- [Task]:
In the listing below, locate the line that contains "L12→M revisits the" and the line that contains "K64→N near target K70, D73 and S76.". Restate word for word those two lines and every line between them, and nothing else.

- [Data section]:
◇ ◇ ◇ ◇ ◇

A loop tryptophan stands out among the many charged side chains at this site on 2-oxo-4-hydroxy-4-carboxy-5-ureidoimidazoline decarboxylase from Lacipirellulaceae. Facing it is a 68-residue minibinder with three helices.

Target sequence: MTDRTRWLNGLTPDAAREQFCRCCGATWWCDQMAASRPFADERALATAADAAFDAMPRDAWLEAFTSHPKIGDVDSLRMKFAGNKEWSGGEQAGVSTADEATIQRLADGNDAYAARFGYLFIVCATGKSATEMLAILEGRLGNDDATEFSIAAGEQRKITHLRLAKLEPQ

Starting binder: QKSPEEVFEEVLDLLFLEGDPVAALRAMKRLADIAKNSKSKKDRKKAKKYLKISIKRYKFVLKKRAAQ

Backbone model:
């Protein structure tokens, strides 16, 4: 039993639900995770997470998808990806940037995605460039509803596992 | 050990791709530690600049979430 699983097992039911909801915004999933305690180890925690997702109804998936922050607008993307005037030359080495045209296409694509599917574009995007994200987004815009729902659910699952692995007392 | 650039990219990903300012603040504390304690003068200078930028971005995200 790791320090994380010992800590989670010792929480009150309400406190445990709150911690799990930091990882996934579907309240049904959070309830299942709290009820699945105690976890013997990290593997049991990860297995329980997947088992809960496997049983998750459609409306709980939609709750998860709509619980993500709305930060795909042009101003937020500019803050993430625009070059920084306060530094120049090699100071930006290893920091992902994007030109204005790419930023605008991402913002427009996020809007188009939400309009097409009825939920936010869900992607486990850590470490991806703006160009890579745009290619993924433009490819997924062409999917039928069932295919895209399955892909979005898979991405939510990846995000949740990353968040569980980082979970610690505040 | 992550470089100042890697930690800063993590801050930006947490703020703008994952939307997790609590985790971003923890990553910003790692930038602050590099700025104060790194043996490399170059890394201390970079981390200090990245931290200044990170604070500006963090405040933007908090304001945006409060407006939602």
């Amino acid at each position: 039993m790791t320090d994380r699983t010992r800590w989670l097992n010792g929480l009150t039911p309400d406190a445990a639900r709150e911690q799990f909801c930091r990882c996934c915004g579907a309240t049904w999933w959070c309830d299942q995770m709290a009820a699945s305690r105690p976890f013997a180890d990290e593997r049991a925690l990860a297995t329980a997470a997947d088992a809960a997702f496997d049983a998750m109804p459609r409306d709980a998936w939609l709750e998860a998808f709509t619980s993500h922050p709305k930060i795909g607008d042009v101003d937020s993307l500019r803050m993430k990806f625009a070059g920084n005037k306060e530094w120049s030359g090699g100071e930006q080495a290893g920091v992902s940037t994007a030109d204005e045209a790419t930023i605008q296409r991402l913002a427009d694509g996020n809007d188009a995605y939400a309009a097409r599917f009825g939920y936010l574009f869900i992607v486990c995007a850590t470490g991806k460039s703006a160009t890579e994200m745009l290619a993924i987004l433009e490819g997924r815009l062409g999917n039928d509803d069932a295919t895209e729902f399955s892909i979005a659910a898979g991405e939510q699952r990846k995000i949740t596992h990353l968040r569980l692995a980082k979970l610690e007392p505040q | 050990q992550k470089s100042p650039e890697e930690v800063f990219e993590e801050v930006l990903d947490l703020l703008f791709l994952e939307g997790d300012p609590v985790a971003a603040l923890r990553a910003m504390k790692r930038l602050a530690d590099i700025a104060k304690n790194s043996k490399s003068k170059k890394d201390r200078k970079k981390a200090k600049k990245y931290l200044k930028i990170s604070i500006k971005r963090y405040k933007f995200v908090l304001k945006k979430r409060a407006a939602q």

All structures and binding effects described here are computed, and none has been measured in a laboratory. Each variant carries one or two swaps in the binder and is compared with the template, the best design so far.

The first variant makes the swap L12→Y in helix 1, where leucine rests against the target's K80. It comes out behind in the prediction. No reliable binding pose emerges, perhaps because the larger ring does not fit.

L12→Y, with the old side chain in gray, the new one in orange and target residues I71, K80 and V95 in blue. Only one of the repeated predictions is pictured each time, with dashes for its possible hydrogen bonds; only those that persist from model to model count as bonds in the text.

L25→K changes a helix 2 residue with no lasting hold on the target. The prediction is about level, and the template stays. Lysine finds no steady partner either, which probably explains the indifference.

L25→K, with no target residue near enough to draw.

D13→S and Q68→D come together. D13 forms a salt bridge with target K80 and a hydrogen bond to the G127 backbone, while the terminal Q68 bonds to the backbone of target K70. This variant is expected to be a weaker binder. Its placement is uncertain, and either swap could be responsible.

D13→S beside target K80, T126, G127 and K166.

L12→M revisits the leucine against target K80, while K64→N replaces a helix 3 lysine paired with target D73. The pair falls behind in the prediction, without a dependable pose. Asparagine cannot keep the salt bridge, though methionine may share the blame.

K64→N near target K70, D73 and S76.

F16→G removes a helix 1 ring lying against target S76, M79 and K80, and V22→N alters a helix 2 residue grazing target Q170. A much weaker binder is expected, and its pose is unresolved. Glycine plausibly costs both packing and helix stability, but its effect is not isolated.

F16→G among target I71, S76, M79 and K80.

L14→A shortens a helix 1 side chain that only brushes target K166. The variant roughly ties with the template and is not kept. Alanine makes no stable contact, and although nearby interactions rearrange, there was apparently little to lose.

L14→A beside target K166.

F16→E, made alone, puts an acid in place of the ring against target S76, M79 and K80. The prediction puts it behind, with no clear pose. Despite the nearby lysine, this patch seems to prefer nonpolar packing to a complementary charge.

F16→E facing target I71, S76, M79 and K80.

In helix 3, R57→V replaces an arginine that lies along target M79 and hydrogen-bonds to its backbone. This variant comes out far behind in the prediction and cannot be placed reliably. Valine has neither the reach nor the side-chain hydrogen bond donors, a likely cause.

◇ ◇ ◇ ◇ ◇

- [Problem solution]:
L12→M revisits the leucine against target K80, while K64→N replaces a helix 3 lysine paired with target D73. The pair falls behind in the prediction, without a dependable pose. Asparagine cannot keep the salt bridge, though methionine may share the blame.

K64→N near target K70, D73 and S76.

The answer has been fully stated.